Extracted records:
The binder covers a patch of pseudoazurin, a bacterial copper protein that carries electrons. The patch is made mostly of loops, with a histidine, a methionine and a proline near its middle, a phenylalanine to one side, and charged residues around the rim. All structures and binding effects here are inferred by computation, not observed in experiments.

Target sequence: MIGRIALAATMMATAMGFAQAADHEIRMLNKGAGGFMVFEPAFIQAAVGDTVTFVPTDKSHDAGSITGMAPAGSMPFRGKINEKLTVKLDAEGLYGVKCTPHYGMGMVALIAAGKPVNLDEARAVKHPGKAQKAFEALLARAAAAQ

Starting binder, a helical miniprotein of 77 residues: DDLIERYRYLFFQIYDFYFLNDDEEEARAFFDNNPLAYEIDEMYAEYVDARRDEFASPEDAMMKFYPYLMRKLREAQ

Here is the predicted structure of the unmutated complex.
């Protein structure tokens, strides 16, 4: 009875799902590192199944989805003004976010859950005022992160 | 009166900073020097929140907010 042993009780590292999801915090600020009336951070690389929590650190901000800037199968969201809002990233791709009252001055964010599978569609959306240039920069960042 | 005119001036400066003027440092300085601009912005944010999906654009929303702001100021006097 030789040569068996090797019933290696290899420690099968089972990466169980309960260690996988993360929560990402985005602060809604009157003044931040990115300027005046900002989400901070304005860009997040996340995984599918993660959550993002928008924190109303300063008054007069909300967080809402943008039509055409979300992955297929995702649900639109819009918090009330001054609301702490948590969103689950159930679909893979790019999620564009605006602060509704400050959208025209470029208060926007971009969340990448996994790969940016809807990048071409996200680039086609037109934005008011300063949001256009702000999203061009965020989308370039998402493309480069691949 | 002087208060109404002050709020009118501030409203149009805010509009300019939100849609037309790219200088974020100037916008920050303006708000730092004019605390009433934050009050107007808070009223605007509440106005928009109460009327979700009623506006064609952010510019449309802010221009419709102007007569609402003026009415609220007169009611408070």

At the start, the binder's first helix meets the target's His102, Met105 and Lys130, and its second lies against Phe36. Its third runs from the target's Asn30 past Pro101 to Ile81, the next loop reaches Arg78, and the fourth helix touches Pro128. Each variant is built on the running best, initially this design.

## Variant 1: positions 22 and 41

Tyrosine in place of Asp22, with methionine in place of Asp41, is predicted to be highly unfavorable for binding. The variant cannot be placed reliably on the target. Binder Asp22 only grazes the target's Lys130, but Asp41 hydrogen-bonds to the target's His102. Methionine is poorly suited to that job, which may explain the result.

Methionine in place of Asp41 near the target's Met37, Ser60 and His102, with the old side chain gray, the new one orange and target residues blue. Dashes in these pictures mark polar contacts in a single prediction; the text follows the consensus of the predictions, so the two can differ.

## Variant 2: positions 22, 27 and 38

→ YOUR TASK: You are asked to copy all of the entries above exactly.

→ EXPECTED ANSWER:
The binder covers a patch of pseudoazurin, a bacterial copper protein that carries electrons. The patch is made mostly of loops, with a histidine, a methionine and a proline near its middle, a phenylalanine to one side, and charged residues around the rim. All structures and binding effects here are inferred by computation, not observed in experiments.

Target sequence: MIGRIALAATMMATAMGFAQAADHEIRMLNKGAGGFMVFEPAFIQAAVGDTVTFVPTDKSHDAGSITGMAPAGSMPFRGKINEKLTVKLDAEGLYGVKCTPHYGMGMVALIAAGKPVNLDEARAVKHPGKAQKAFEALLARAAAAQ

Starting binder, a helical miniprotein of 77 residues: DDLIERYRYLFFQIYDFYFLNDDEEEARAFFDNNPLAYEIDEMYAEYVDARRDEFASPEDAMMKFYPYLMRKLREAQ

Here is the predicted structure of the unmutated complex.
């Protein structure tokens, strides 16, 4: 009875799902590192199944989805003004976010859950005022992160 | 009166900073020097929140907010 042993009780590292999801915090600020009336951070690389929590650190901000800037199968969201809002990233791709009252001055964010599978569609959306240039920069960042 | 005119001036400066003027440092300085601009912005944010999906654009929303702001100021006097 030789040569068996090797019933290696290899420690099968089972990466169980309960260690996988993360929560990402985005602060809604009157003044931040990115300027005046900002989400901070304005860009997040996340995984599918993660959550993002928008924190109303300063008054007069909300967080809402943008039509055409979300992955297929995702649900639109819009918090009330001054609301702490948590969103689950159930679909893979790019999620564009605006602060509704400050959208025209470029208060926007971009969340990448996994790969940016809807990048071409996200680039086609037109934005008011300063949001256009702000999203061009965020989308370039998402493309480069691949 | 002087208060109404002050709020009118501030409203149009805010509009300019939100849609037309790219200088974020100037916008920050303006708000730092004019605390009433934050009050107007808070009223605007509440106005928009109460009327979700009623506006064609952010510019449309802010221009419709102007007569609402003026009415609220007169009611408070």

At the start, the binder's first helix meets the target's His102, Met105 and Lys130, and its second lies against Phe36. Its third runs from the target's Asn30 past Pro101 to Ile81, the next loop reaches Arg78, and the fourth helix touches Pro128. Each variant is built on the running best, initially this design.

## Variant 1: positions 22 and 41

Tyrosine in place of Asp22, with methionine in place of Asp41, is predicted to be highly unfavorable for binding. The variant cannot be placed reliably on the target. Binder Asp22 only grazes the target's Lys130, but Asp41 hydrogen-bonds to the target's His102. Methionine is poorly suited to that job, which may explain the result.

Methionine in place of Asp41 near the target's Met37, Ser60 and His102, with the old side chain gray, the new one orange and target residues blue. Dashes in these pictures mark polar contacts in a single prediction; the text follows the consensus of the predictions, so the two can differ.

## Variant 2: positions 22, 27 and 38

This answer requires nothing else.